这时候旁边一个青年站出来,拱手行礼,微笑的说道:“大父,叔父,大将军何进虽有些狂妄自大,但是也不是一个没有分寸的人,他知道自己唯依仗的只有皇族,所以他不敢太过于得罪陛下的,所以他即使想要这个位置,他身边的谋士也不会给他这个机会的,毕竟是能开府仪同三司的大将军,麾下也是人才辈出,岂能看不到这点祸患!”
“本初!”
袁隗目光看着三十来岁的青年,问:“你是认为我们不必理会何进,他是不会谋取曹巨高的位置?”
“不是不会,而是不敢!”
青年乃是曹操当年游侠江湖的时候,少有的挚友,袁绍,袁本初,他乃袁逢之庶出长子,不过已经过继给了族父袁成一脉,以袁成嫡子而立足袁家。
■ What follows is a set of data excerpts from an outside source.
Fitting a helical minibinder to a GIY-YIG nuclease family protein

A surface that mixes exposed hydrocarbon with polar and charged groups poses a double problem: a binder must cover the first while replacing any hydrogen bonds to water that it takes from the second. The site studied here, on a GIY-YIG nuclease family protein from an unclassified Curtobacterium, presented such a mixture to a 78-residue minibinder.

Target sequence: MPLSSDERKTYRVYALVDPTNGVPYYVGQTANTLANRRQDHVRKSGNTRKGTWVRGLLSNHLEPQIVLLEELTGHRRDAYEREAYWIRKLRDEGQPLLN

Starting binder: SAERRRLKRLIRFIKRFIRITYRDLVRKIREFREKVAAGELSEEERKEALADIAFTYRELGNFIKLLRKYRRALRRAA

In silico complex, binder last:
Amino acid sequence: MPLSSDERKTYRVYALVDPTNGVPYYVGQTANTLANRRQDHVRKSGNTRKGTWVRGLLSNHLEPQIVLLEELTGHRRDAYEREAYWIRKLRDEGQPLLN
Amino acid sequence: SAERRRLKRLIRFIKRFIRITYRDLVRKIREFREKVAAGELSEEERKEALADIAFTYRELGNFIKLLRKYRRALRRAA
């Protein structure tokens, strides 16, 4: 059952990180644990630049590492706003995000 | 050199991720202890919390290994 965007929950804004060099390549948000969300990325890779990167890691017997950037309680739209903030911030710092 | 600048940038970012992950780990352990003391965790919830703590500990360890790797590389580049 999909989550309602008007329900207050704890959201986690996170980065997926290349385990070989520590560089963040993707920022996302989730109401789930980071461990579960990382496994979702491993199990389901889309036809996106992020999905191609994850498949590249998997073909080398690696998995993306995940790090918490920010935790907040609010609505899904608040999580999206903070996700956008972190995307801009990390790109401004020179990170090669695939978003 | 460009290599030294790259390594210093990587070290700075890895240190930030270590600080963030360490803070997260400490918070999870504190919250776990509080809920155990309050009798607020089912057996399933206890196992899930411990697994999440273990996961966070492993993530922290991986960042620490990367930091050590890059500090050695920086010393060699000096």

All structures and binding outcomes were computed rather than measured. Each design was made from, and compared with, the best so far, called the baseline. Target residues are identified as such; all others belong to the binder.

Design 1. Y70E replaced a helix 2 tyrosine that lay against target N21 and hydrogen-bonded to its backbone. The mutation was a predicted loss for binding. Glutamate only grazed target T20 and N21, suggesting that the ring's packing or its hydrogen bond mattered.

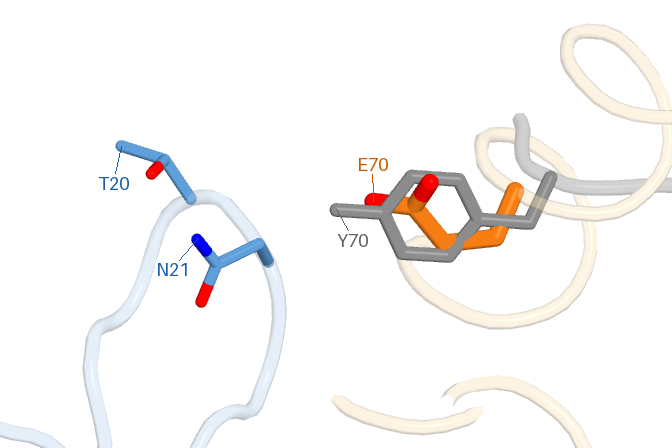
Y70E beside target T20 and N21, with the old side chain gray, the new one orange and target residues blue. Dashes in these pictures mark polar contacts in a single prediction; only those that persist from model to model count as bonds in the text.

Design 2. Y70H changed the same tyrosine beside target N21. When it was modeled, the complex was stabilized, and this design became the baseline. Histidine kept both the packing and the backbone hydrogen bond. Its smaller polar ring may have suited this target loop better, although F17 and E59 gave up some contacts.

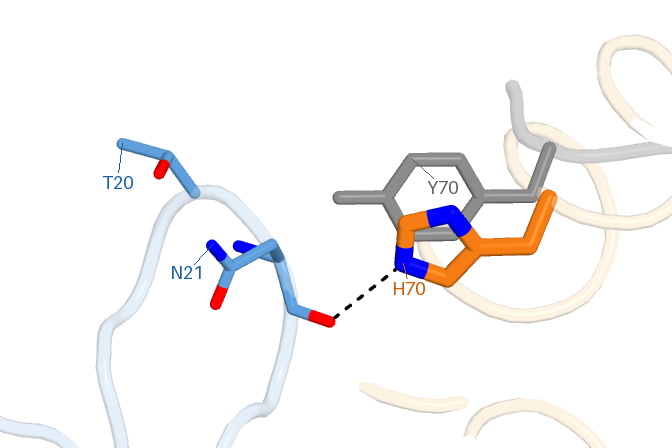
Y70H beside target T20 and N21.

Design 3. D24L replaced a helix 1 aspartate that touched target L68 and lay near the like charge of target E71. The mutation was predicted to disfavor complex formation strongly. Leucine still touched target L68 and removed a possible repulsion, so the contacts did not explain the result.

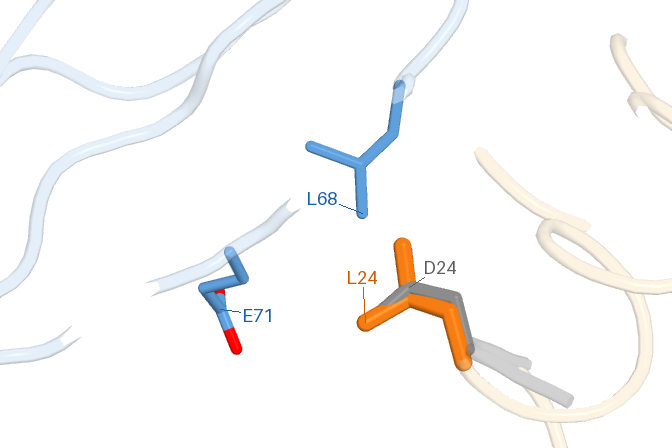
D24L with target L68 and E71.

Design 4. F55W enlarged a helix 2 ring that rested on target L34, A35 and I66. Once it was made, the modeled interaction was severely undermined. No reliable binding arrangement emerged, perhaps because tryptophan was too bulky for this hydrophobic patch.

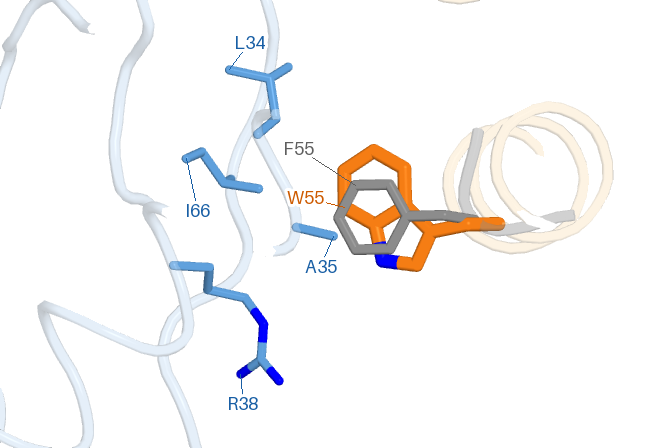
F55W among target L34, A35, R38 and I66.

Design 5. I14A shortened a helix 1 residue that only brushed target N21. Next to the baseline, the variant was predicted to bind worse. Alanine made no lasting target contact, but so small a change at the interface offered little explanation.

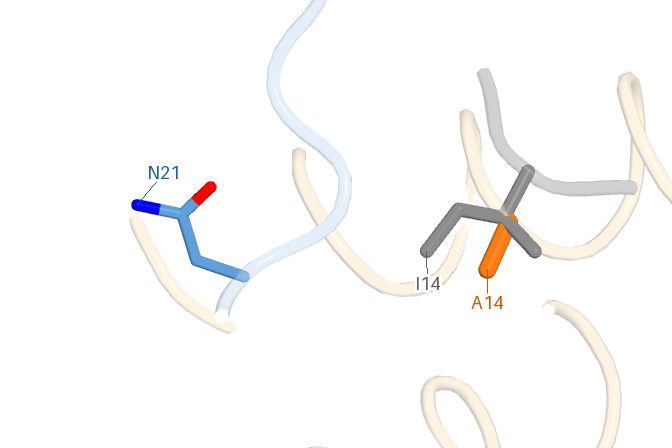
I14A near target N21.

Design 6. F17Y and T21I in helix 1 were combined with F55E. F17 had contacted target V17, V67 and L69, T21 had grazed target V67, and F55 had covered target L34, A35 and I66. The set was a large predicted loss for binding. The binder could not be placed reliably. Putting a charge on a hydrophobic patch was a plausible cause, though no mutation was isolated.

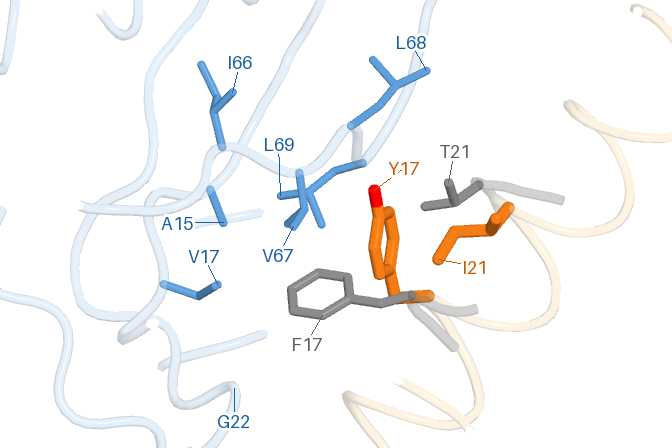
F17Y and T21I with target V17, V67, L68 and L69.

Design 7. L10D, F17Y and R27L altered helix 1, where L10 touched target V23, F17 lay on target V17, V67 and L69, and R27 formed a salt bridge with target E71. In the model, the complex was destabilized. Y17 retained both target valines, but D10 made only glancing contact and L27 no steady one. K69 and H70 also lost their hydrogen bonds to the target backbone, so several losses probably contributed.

越是庞大的世家门阀,越是对礼数恪守,对嫡庶之分很大区别,当初他族父袁成看他天资不过,可惜出身不好,才挑选了他出继。
这也一跃,也算是让他有了一个不错的出身。
他和弟弟袁术,还有曹操等人,皆为年少时期,志同道合的游侠伙伴,一起闯荡江湖,只是入仕之后,渐行渐远了,各有各的立场,即使为敌,也无可奈何。
算计曹家,也算是他出了一份力。
袁绍是一个有些清高的人,昔日党禁之祸,他避祸不出,却在雒阳结交士人和游侠,公开场合批判十常侍祸国殃民,颇有声望。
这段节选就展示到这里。